> **Assignment**:
Should the word "adds" occur in a line of the records, copy that line.

> **Records excerpted from a collection**:
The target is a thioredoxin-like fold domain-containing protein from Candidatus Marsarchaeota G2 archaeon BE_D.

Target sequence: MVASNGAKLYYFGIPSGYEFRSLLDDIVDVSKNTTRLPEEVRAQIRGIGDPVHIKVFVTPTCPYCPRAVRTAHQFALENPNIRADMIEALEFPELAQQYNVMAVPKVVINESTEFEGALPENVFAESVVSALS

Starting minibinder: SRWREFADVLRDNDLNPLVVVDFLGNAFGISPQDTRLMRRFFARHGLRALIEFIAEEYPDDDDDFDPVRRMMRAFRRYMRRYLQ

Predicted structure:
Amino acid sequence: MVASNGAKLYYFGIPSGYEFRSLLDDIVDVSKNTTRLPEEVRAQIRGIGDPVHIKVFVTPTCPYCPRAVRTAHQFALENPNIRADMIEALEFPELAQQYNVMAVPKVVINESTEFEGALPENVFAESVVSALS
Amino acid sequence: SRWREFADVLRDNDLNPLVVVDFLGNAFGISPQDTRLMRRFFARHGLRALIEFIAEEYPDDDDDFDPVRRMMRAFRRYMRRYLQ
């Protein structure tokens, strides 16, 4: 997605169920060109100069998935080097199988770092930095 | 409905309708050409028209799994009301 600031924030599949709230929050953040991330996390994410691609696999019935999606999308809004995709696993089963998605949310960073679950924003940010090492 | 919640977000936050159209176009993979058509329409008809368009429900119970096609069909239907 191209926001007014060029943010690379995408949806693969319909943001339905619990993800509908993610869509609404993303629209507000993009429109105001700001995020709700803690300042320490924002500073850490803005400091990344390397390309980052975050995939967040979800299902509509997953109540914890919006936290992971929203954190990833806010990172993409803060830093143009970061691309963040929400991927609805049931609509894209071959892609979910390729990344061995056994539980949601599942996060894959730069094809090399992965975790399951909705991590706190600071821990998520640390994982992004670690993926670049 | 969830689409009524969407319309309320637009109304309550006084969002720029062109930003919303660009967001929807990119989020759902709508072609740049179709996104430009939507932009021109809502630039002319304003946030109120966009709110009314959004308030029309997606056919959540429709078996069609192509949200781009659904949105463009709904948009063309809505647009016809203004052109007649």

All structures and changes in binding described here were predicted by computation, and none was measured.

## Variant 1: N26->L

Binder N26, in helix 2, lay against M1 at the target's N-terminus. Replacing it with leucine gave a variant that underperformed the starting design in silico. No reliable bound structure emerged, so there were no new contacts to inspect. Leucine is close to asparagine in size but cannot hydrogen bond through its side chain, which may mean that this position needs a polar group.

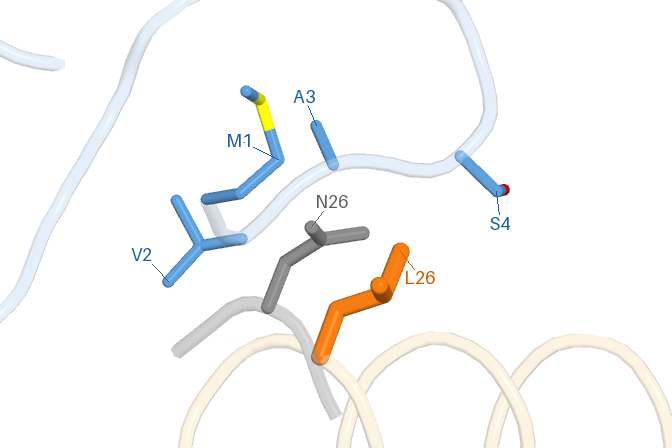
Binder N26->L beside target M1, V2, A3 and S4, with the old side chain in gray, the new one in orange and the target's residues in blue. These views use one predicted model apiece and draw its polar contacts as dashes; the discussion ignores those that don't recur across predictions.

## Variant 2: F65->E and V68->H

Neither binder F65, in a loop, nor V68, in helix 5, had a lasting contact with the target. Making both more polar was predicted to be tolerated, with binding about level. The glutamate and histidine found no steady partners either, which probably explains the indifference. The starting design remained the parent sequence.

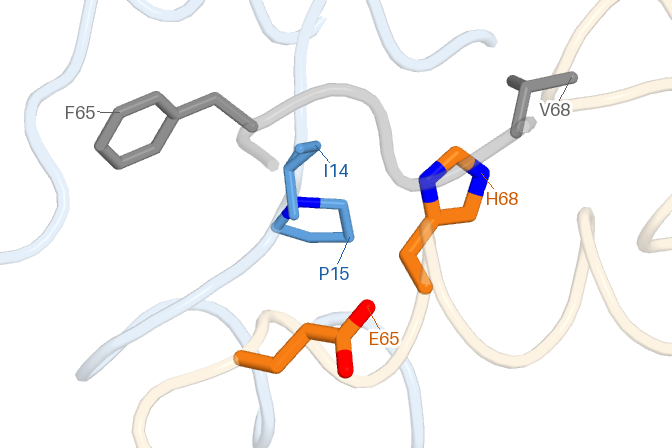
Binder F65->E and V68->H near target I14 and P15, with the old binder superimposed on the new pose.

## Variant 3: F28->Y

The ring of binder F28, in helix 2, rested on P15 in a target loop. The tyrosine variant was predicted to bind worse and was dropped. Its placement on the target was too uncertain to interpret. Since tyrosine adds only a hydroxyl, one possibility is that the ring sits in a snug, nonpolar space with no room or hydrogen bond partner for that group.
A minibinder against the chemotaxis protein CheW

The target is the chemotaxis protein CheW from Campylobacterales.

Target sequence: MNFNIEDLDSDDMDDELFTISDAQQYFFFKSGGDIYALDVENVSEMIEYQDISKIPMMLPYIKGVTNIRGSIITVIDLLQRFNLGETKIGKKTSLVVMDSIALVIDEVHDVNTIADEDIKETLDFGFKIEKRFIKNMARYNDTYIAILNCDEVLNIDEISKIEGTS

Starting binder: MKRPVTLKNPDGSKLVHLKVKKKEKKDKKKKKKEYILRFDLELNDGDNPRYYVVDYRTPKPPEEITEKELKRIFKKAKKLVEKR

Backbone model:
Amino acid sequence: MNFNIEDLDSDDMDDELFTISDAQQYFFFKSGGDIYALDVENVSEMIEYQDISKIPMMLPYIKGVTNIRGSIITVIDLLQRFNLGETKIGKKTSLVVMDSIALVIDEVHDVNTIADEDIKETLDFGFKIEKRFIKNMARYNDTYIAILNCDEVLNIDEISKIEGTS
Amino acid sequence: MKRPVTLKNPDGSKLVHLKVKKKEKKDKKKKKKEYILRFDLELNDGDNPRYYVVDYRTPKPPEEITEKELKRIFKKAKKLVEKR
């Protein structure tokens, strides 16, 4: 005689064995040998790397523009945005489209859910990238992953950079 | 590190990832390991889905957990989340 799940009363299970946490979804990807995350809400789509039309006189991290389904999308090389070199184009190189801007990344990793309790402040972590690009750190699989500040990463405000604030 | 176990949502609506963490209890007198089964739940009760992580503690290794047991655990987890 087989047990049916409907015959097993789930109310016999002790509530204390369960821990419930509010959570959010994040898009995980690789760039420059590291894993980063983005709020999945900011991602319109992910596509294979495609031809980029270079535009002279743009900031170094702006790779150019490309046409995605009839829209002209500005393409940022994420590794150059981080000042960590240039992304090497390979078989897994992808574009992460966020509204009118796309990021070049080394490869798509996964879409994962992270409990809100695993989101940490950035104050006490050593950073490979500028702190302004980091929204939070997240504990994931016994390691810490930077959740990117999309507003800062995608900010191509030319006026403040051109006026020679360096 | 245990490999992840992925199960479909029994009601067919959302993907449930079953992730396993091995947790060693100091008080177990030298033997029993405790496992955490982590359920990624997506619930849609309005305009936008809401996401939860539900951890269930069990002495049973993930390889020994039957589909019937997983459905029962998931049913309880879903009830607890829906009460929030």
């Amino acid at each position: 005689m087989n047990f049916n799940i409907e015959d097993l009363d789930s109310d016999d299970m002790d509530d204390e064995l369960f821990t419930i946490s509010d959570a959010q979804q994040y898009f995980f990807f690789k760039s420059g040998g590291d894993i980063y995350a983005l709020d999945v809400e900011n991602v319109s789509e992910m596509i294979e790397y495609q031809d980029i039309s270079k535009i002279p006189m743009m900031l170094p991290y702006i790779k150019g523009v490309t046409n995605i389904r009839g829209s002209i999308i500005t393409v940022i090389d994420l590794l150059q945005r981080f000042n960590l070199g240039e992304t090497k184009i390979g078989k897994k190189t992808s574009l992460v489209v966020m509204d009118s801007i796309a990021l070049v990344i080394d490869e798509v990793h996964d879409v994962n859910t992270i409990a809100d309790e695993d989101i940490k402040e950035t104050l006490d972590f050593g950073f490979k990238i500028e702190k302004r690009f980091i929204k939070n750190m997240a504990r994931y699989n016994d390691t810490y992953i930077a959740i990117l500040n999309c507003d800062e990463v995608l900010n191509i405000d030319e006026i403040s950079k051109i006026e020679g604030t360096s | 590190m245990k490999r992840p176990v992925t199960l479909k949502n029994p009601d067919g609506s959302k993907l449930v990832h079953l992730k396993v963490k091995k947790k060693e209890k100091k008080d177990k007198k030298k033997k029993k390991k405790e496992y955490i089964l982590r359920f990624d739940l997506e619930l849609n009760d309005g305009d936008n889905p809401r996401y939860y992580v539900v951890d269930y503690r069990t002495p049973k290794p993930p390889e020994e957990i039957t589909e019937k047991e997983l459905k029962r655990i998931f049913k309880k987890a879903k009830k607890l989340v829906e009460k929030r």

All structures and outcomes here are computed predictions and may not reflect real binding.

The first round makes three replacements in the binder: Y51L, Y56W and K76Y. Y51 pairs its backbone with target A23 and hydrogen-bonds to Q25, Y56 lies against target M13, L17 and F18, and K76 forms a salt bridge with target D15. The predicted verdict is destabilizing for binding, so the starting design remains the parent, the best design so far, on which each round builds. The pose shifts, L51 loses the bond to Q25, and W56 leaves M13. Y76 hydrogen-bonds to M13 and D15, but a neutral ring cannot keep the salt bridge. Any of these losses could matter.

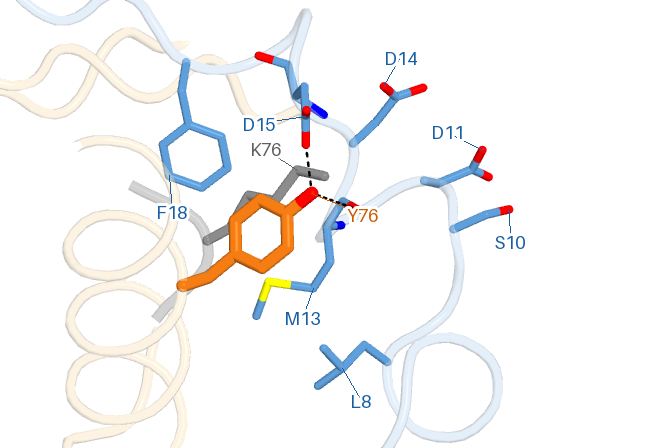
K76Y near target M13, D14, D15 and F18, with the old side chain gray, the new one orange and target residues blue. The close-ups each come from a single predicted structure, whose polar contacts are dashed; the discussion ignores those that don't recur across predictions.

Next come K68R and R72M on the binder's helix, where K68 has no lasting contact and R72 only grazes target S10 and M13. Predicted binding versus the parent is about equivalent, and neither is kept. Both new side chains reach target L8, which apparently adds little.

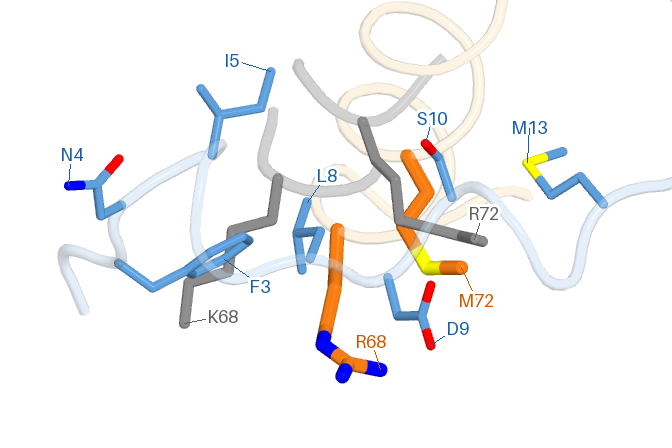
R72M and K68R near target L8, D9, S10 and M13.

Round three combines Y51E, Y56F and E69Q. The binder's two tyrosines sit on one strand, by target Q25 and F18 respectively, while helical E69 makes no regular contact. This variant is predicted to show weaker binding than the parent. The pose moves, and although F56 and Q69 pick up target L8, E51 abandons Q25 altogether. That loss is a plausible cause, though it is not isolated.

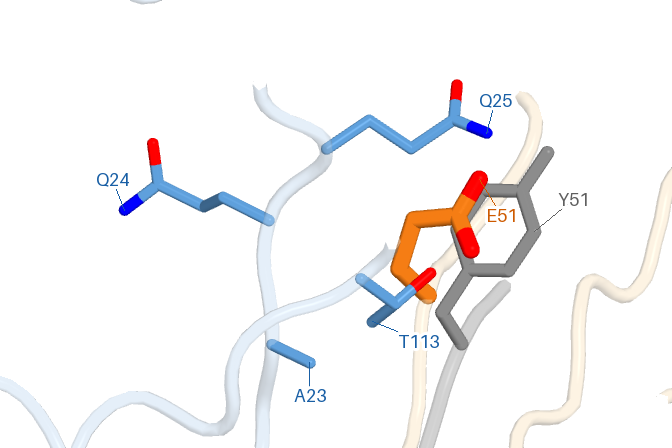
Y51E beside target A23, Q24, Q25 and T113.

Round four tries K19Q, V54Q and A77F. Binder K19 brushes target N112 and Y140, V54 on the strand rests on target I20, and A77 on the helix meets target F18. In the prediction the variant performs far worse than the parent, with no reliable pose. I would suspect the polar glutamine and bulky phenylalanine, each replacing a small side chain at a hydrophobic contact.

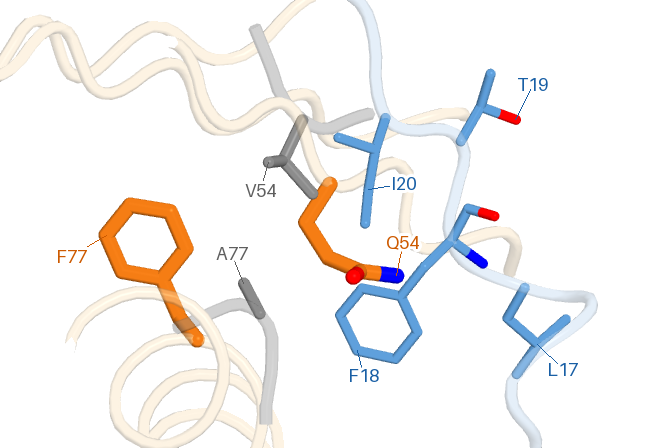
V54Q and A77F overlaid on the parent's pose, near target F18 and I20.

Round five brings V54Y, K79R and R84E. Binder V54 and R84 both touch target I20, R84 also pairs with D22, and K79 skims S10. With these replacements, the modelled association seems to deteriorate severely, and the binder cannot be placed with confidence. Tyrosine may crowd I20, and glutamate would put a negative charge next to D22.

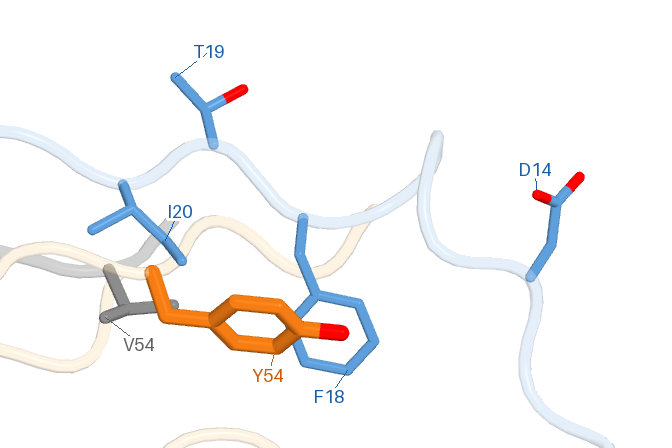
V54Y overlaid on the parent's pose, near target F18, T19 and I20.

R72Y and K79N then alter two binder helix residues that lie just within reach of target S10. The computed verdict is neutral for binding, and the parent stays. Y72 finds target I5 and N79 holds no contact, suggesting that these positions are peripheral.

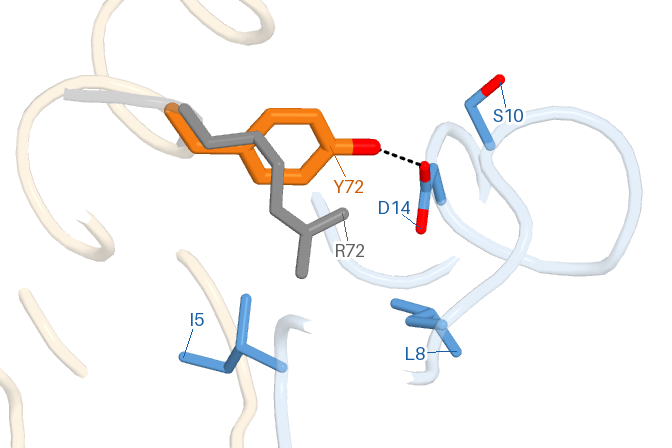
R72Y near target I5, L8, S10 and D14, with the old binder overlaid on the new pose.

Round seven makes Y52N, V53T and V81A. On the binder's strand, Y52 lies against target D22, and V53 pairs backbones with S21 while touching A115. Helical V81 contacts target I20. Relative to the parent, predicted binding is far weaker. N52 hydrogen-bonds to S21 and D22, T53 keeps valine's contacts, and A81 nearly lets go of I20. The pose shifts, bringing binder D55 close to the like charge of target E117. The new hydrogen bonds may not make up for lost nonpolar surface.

> **Response for this exercise**:
The ring of binder F28, in helix 2, rested on P15 in a target loop. The tyrosine variant was predicted to bind worse and was dropped. Its placement on the target was too uncertain to interpret. Since tyrosine adds only a hydroxyl, one possibility is that the ring sits in a snug, nonpolar space with no room or hydrogen bond partner for that group.
Next come K68R and R72M on the binder's helix, where K68 has no lasting contact and R72 only grazes target S10 and M13. Predicted binding versus the parent is about equivalent, and neither is kept. Both new side chains reach target L8, which apparently adds little.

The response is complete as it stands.